- Task details -
Quote the whole listing exactly. Leave the pictures out of your copy.

*** Opening The input ***

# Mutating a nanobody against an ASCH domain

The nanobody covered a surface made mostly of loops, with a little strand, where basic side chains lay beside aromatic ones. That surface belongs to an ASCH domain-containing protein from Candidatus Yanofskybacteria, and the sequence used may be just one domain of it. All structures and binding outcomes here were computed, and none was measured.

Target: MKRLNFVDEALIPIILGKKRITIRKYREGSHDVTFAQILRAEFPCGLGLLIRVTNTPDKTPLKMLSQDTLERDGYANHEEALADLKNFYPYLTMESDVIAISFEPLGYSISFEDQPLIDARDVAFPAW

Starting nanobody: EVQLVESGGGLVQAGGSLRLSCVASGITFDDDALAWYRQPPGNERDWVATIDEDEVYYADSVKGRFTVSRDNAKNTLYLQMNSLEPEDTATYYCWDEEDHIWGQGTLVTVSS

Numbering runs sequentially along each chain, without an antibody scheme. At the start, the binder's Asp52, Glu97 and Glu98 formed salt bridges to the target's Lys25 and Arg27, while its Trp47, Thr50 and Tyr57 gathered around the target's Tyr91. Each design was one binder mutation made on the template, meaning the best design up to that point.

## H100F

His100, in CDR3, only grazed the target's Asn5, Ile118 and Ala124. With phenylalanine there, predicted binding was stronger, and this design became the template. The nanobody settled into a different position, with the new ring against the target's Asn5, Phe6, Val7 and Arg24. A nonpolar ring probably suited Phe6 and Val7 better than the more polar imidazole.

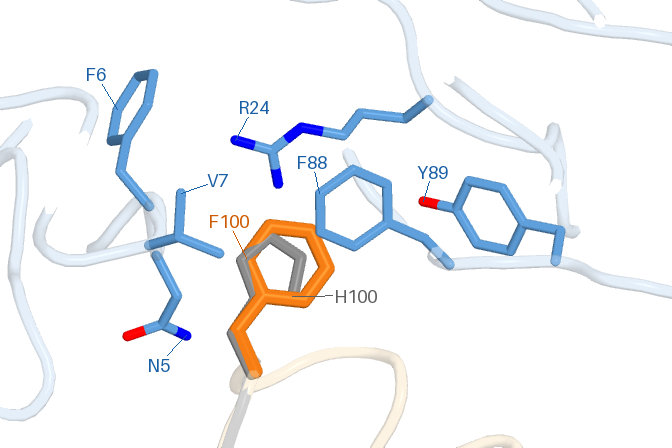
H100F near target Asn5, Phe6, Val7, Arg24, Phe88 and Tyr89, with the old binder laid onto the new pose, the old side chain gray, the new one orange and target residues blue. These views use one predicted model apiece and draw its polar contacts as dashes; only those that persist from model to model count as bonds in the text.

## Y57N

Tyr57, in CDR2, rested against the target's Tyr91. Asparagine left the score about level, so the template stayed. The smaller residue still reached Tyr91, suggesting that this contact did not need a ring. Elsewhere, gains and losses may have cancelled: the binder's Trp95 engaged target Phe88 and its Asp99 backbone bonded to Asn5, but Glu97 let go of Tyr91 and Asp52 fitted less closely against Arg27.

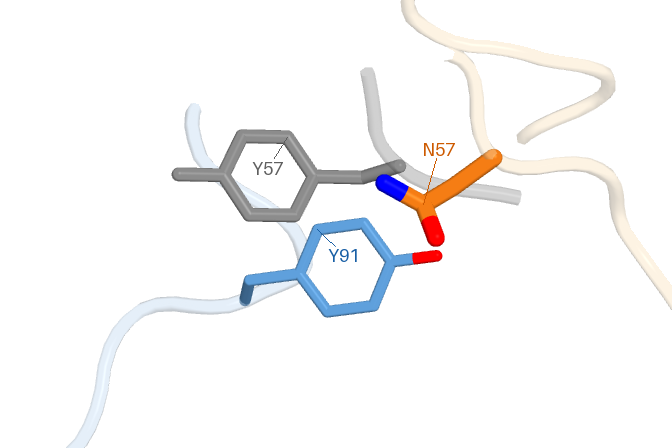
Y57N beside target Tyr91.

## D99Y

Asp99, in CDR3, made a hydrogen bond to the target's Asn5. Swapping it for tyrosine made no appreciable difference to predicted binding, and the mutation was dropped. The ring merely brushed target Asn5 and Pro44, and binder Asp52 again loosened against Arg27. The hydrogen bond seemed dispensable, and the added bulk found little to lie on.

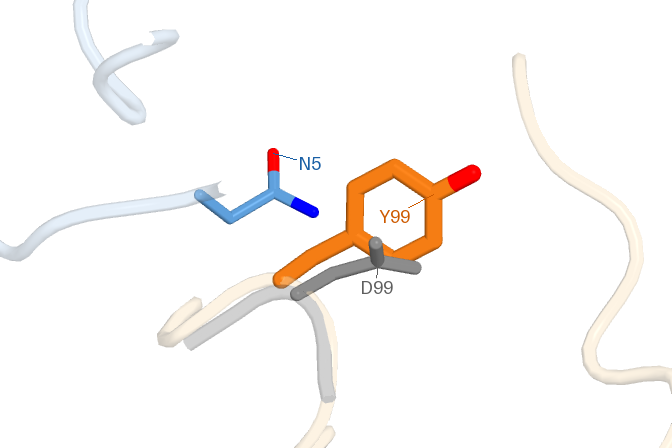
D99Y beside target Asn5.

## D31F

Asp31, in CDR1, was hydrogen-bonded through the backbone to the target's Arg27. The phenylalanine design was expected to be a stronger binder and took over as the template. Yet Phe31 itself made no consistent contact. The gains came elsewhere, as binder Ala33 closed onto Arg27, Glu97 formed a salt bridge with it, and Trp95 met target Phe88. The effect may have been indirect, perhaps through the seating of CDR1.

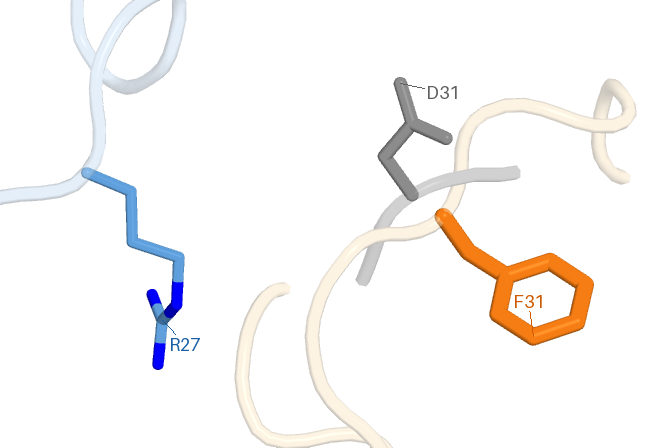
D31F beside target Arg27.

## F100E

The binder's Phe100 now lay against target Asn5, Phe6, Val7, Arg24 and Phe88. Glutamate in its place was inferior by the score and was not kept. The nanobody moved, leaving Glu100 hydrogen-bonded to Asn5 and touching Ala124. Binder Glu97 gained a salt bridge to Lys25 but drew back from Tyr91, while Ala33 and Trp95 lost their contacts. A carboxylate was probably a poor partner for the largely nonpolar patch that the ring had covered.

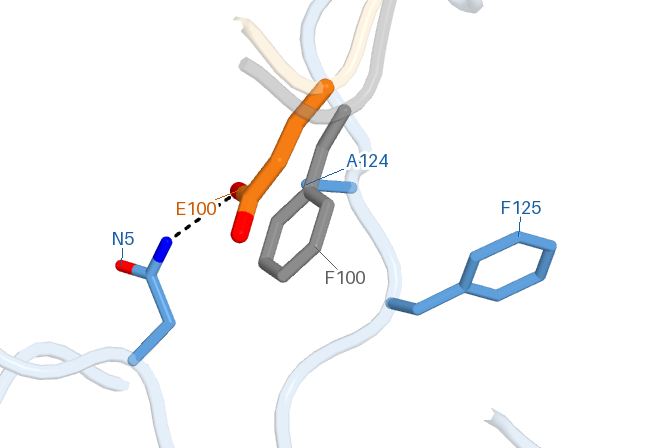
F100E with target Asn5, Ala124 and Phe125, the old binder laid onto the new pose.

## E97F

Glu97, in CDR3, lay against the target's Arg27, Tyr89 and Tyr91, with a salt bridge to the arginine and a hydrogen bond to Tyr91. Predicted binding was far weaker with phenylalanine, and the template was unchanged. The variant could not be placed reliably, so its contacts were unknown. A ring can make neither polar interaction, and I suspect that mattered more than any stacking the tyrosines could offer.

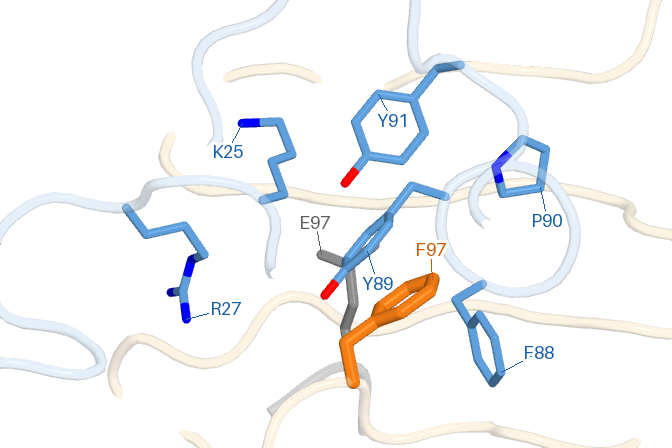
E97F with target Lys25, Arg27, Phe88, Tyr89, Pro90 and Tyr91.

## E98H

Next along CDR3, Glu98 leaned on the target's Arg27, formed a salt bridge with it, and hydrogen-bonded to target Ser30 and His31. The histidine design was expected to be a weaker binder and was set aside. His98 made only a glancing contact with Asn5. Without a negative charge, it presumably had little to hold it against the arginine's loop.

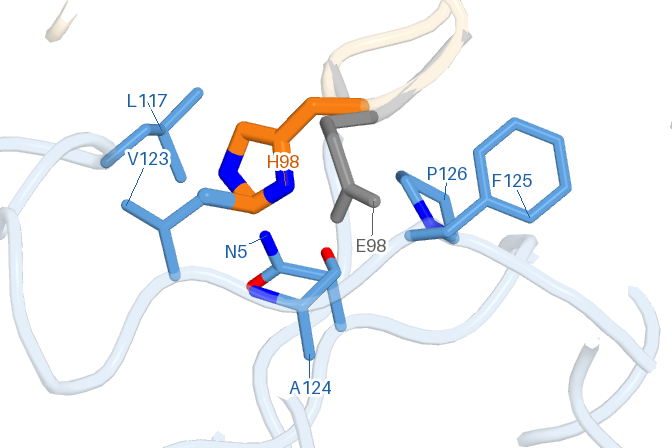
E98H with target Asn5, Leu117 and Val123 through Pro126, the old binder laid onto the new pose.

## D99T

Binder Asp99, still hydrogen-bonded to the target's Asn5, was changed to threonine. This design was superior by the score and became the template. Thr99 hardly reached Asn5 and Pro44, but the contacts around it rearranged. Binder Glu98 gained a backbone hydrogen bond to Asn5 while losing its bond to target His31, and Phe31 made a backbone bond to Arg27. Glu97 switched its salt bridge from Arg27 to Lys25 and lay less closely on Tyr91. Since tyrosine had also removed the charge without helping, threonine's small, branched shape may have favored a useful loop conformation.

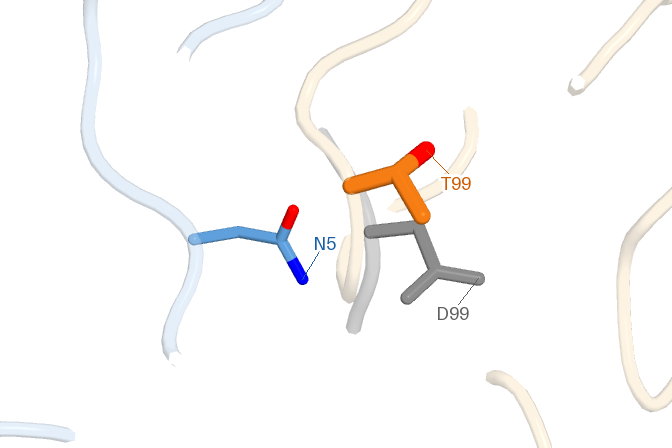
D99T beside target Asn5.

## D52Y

*** Closing The input ***

- Result for this exercise -
# Mutating a nanobody against an ASCH domain

The nanobody covered a surface made mostly of loops, with a little strand, where basic side chains lay beside aromatic ones. That surface belongs to an ASCH domain-containing protein from Candidatus Yanofskybacteria, and the sequence used may be just one domain of it. All structures and binding outcomes here were computed, and none was measured.

Target: MKRLNFVDEALIPIILGKKRITIRKYREGSHDVTFAQILRAEFPCGLGLLIRVTNTPDKTPLKMLSQDTLERDGYANHEEALADLKNFYPYLTMESDVIAISFEPLGYSISFEDQPLIDARDVAFPAW

Starting nanobody: EVQLVESGGGLVQAGGSLRLSCVASGITFDDDALAWYRQPPGNERDWVATIDEDEVYYADSVKGRFTVSRDNAKNTLYLQMNSLEPEDTATYYCWDEEDHIWGQGTLVTVSS

Numbering runs sequentially along each chain, without an antibody scheme. At the start, the binder's Asp52, Glu97 and Glu98 formed salt bridges to the target's Lys25 and Arg27, while its Trp47, Thr50 and Tyr57 gathered around the target's Tyr91. Each design was one binder mutation made on the template, meaning the best design up to that point.

## H100F

His100, in CDR3, only grazed the target's Asn5, Ile118 and Ala124. With phenylalanine there, predicted binding was stronger, and this design became the template. The nanobody settled into a different position, with the new ring against the target's Asn5, Phe6, Val7 and Arg24. A nonpolar ring probably suited Phe6 and Val7 better than the more polar imidazole.

H100F near target Asn5, Phe6, Val7, Arg24, Phe88 and Tyr89, with the old binder laid onto the new pose, the old side chain gray, the new one orange and target residues blue. These views use one predicted model apiece and draw its polar contacts as dashes; only those that persist from model to model count as bonds in the text.

## Y57N

Tyr57, in CDR2, rested against the target's Tyr91. Asparagine left the score about level, so the template stayed. The smaller residue still reached Tyr91, suggesting that this contact did not need a ring. Elsewhere, gains and losses may have cancelled: the binder's Trp95 engaged target Phe88 and its Asp99 backbone bonded to Asn5, but Glu97 let go of Tyr91 and Asp52 fitted less closely against Arg27.

Y57N beside target Tyr91.

## D99Y

Asp99, in CDR3, made a hydrogen bond to the target's Asn5. Swapping it for tyrosine made no appreciable difference to predicted binding, and the mutation was dropped. The ring merely brushed target Asn5 and Pro44, and binder Asp52 again loosened against Arg27. The hydrogen bond seemed dispensable, and the added bulk found little to lie on.

D99Y beside target Asn5.

## D31F

Asp31, in CDR1, was hydrogen-bonded through the backbone to the target's Arg27. The phenylalanine design was expected to be a stronger binder and took over as the template. Yet Phe31 itself made no consistent contact. The gains came elsewhere, as binder Ala33 closed onto Arg27, Glu97 formed a salt bridge with it, and Trp95 met target Phe88. The effect may have been indirect, perhaps through the seating of CDR1.

D31F beside target Arg27.

## F100E

The binder's Phe100 now lay against target Asn5, Phe6, Val7, Arg24 and Phe88. Glutamate in its place was inferior by the score and was not kept. The nanobody moved, leaving Glu100 hydrogen-bonded to Asn5 and touching Ala124. Binder Glu97 gained a salt bridge to Lys25 but drew back from Tyr91, while Ala33 and Trp95 lost their contacts. A carboxylate was probably a poor partner for the largely nonpolar patch that the ring had covered.

F100E with target Asn5, Ala124 and Phe125, the old binder laid onto the new pose.

## E97F

Glu97, in CDR3, lay against the target's Arg27, Tyr89 and Tyr91, with a salt bridge to the arginine and a hydrogen bond to Tyr91. Predicted binding was far weaker with phenylalanine, and the template was unchanged. The variant could not be placed reliably, so its contacts were unknown. A ring can make neither polar interaction, and I suspect that mattered more than any stacking the tyrosines could offer.

E97F with target Lys25, Arg27, Phe88, Tyr89, Pro90 and Tyr91.

## E98H

Next along CDR3, Glu98 leaned on the target's Arg27, formed a salt bridge with it, and hydrogen-bonded to target Ser30 and His31. The histidine design was expected to be a weaker binder and was set aside. His98 made only a glancing contact with Asn5. Without a negative charge, it presumably had little to hold it against the arginine's loop.

E98H with target Asn5, Leu117 and Val123 through Pro126, the old binder laid onto the new pose.

## D99T

Binder Asp99, still hydrogen-bonded to the target's Asn5, was changed to threonine. This design was superior by the score and became the template. Thr99 hardly reached Asn5 and Pro44, but the contacts around it rearranged. Binder Glu98 gained a backbone hydrogen bond to Asn5 while losing its bond to target His31, and Phe31 made a backbone bond to Arg27. Glu97 switched its salt bridge from Arg27 to Lys25 and lay less closely on Tyr91. Since tyrosine had also removed the charge without helping, threonine's small, branched shape may have favored a useful loop conformation.

D99T beside target Asn5.

## D52Y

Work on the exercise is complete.